### Dataset records ###
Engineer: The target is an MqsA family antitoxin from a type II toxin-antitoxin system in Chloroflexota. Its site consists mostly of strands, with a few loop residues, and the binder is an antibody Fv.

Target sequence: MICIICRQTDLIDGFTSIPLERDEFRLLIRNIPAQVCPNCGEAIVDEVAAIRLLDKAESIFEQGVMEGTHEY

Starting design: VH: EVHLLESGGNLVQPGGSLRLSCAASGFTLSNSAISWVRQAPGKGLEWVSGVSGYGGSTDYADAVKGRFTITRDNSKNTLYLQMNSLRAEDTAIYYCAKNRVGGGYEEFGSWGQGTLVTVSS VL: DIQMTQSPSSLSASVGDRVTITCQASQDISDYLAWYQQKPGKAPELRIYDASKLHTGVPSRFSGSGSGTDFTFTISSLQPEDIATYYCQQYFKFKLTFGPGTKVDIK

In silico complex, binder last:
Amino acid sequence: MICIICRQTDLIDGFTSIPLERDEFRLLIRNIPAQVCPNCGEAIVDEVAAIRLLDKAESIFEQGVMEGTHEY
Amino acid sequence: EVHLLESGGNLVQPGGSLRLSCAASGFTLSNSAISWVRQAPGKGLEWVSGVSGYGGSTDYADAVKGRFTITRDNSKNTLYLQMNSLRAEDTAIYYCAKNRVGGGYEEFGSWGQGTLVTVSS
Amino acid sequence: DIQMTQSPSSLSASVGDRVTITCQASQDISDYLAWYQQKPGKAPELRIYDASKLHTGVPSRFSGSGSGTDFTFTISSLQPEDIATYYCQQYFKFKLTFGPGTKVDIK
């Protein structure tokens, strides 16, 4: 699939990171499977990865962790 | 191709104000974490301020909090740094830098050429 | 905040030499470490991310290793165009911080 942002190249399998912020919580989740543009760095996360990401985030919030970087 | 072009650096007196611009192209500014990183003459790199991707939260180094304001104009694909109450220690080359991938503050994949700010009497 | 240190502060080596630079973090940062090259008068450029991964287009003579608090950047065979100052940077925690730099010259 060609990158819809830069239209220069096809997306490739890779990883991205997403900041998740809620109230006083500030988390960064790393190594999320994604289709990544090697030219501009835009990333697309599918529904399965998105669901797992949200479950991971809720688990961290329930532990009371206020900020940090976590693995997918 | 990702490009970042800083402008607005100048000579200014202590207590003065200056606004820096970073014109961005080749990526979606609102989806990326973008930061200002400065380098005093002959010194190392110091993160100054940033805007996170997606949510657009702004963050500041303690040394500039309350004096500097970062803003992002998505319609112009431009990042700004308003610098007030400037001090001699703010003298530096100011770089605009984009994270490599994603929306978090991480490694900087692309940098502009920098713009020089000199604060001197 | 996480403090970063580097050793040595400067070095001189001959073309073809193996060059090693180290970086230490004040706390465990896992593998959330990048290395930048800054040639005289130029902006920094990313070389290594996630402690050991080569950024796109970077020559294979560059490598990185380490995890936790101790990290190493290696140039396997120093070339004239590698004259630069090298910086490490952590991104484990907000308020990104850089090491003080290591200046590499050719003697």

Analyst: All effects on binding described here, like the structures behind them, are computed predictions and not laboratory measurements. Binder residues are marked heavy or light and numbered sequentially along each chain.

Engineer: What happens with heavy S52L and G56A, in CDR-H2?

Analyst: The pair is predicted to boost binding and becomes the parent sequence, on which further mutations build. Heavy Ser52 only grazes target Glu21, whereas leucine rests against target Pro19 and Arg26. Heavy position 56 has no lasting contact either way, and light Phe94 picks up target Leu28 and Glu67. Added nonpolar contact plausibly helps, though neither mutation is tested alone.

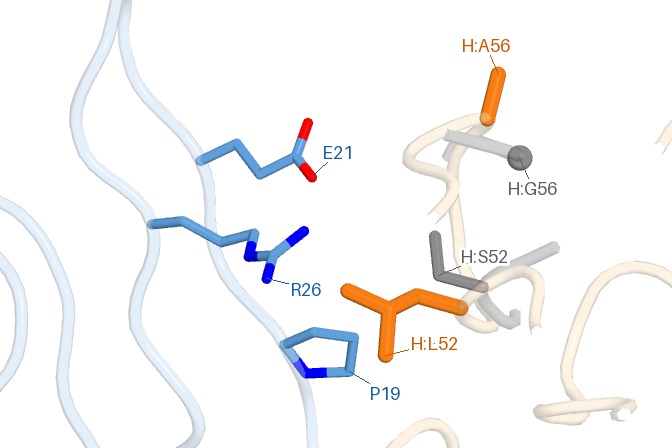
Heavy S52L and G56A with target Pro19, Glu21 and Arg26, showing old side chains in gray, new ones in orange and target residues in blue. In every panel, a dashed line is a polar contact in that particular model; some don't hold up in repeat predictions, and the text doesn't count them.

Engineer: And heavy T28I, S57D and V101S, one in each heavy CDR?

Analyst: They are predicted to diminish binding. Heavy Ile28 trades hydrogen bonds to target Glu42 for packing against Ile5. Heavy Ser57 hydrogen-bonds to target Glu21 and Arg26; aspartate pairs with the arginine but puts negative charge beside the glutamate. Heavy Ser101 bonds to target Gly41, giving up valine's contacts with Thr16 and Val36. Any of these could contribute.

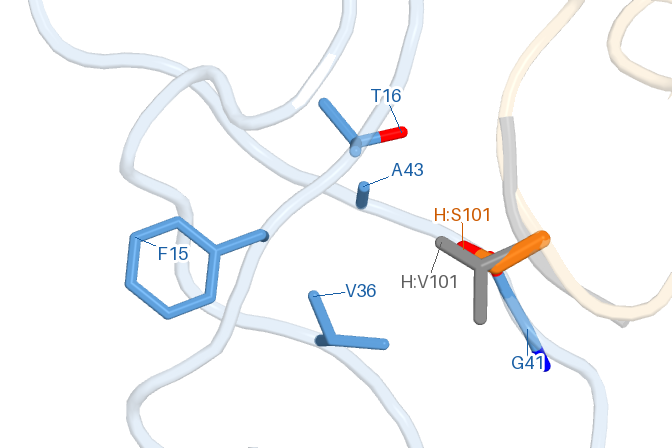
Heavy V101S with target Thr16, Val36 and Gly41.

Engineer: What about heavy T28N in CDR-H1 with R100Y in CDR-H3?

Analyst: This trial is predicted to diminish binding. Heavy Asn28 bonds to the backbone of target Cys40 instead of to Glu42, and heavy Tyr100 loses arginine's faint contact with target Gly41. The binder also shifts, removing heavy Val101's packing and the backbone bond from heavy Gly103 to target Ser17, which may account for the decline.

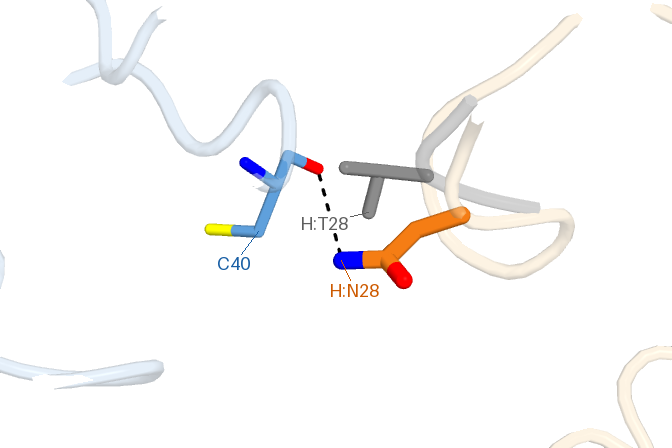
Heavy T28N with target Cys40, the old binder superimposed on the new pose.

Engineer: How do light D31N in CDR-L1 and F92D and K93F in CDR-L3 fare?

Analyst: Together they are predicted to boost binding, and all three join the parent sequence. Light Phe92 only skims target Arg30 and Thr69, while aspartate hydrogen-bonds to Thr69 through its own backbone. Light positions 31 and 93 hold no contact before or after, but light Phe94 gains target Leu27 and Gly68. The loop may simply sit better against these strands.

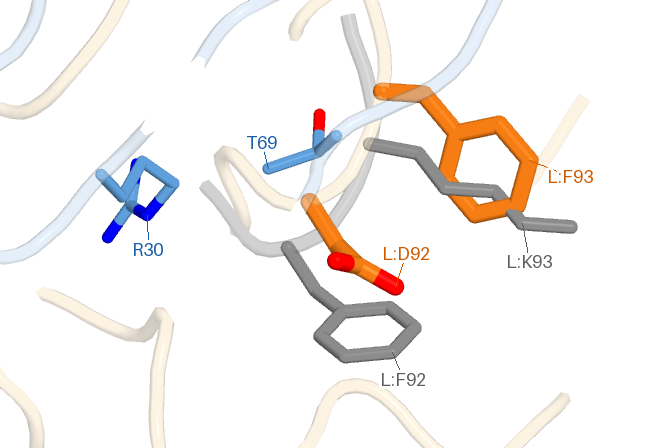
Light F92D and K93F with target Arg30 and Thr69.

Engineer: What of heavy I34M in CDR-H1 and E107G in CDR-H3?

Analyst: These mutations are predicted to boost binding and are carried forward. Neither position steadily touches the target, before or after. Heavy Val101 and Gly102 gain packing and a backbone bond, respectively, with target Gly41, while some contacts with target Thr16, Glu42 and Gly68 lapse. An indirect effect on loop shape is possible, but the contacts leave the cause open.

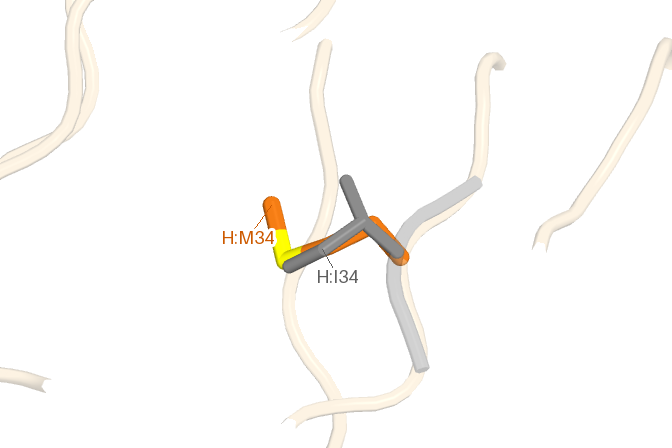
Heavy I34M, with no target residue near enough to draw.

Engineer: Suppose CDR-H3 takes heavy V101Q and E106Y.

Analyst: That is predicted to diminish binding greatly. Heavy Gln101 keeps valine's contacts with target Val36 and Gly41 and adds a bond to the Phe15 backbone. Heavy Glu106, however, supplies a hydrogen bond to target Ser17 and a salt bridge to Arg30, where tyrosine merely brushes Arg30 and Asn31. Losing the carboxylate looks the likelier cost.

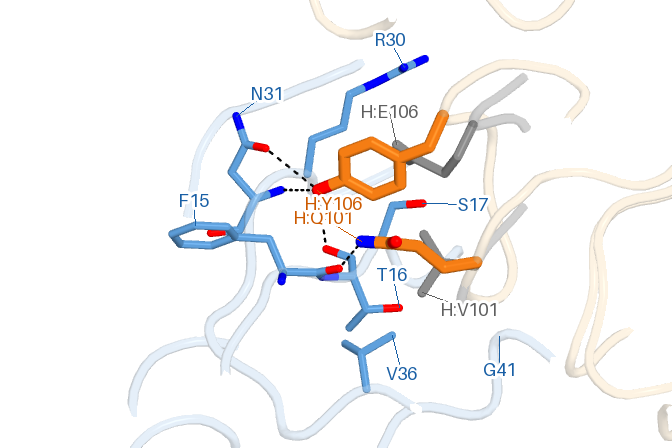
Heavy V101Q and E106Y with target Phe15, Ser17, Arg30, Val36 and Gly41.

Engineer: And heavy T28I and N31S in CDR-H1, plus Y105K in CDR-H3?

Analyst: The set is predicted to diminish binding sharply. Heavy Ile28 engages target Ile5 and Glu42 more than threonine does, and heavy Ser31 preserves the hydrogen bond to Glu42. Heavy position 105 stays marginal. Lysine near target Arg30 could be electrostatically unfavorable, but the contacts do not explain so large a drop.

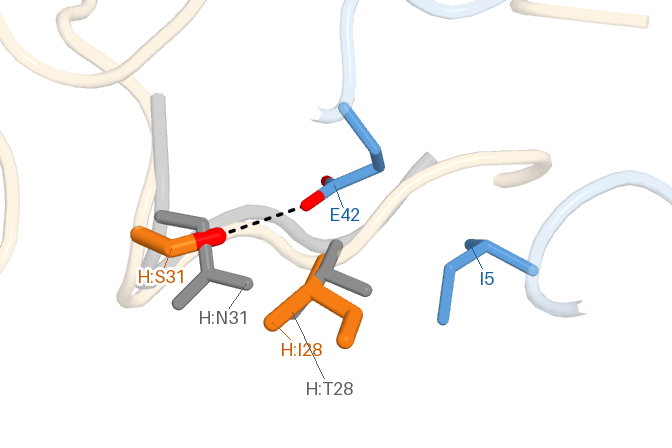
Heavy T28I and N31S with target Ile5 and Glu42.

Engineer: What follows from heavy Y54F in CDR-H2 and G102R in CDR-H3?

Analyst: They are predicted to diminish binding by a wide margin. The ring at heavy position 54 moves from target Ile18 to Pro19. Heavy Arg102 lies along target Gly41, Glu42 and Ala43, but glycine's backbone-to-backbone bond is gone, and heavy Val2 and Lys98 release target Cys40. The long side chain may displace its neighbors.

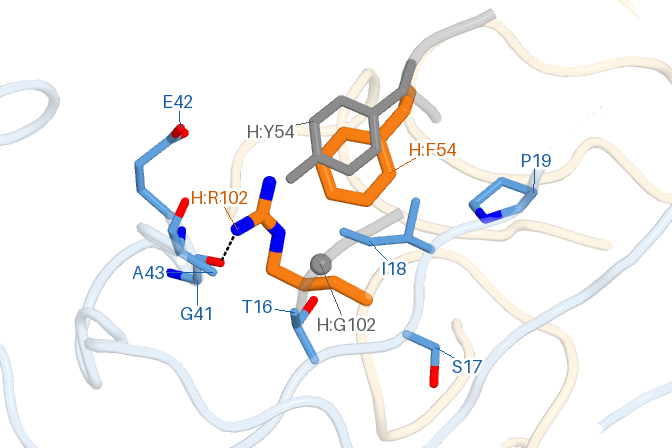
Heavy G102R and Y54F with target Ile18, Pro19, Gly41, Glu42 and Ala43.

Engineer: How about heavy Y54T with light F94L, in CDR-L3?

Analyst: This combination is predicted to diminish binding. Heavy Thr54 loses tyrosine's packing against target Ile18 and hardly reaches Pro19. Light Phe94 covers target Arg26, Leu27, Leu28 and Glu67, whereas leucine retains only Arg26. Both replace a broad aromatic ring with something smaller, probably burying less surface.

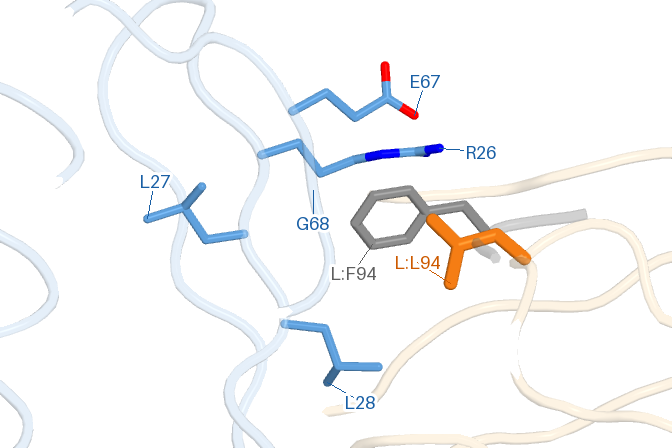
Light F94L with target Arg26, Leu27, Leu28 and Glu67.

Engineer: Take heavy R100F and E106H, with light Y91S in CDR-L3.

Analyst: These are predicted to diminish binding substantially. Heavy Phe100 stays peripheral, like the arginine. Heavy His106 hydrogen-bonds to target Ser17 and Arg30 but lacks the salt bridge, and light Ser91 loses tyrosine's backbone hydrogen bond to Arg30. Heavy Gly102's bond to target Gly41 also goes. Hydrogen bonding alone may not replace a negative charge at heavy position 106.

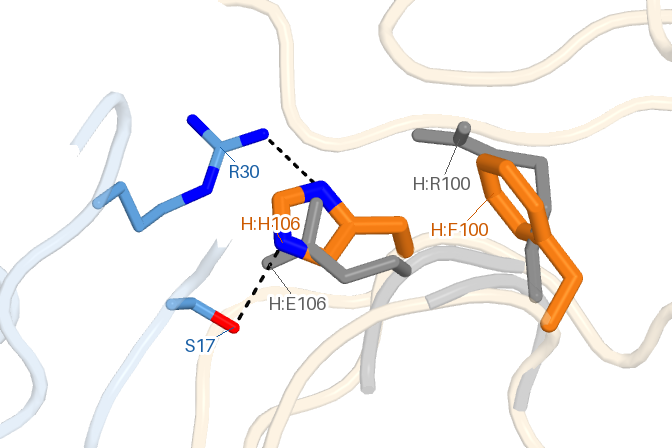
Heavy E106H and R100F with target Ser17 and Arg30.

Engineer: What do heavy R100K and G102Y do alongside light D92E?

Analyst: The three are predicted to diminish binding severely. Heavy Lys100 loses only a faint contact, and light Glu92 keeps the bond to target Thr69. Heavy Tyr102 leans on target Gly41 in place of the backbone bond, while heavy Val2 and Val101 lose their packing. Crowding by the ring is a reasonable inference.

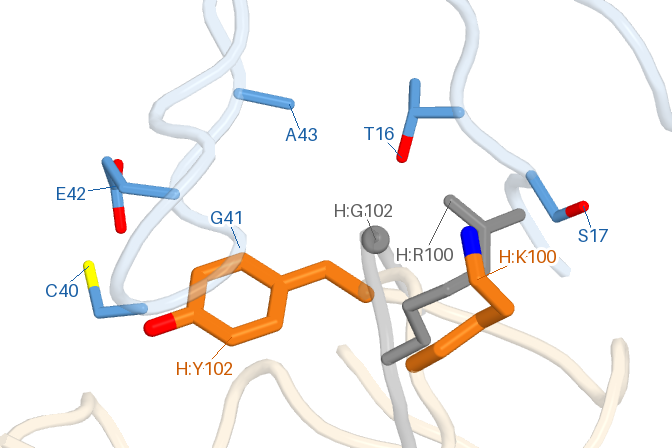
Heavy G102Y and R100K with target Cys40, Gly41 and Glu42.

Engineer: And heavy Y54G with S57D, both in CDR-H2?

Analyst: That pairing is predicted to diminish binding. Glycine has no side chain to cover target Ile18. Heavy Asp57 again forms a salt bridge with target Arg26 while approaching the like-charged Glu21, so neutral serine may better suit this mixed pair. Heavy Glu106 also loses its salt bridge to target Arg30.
###
§ Aim of the exercise
Your task is to collect every line above that contains the word "Amino".

§ The answer
Amino acid sequence: MICIICRQTDLIDGFTSIPLERDEFRLLIRNIPAQVCPNCGEAIVDEVAAIRLLDKAESIFEQGVMEGTHEY
Amino acid sequence: EVHLLESGGNLVQPGGSLRLSCAASGFTLSNSAISWVRQAPGKGLEWVSGVSGYGGSTDYADAVKGRFTITRDNSKNTLYLQMNSLRAEDTAIYYCAKNRVGGGYEEFGSWGQGTLVTVSS
Amino acid sequence: DIQMTQSPSSLSASVGDRVTITCQASQDISDYLAWYQQKPGKAPELRIYDASKLHTGVPSRFSGSGSGTDFTFTISSLQPEDIATYYCQQYFKFKLTFGPGTKVDIK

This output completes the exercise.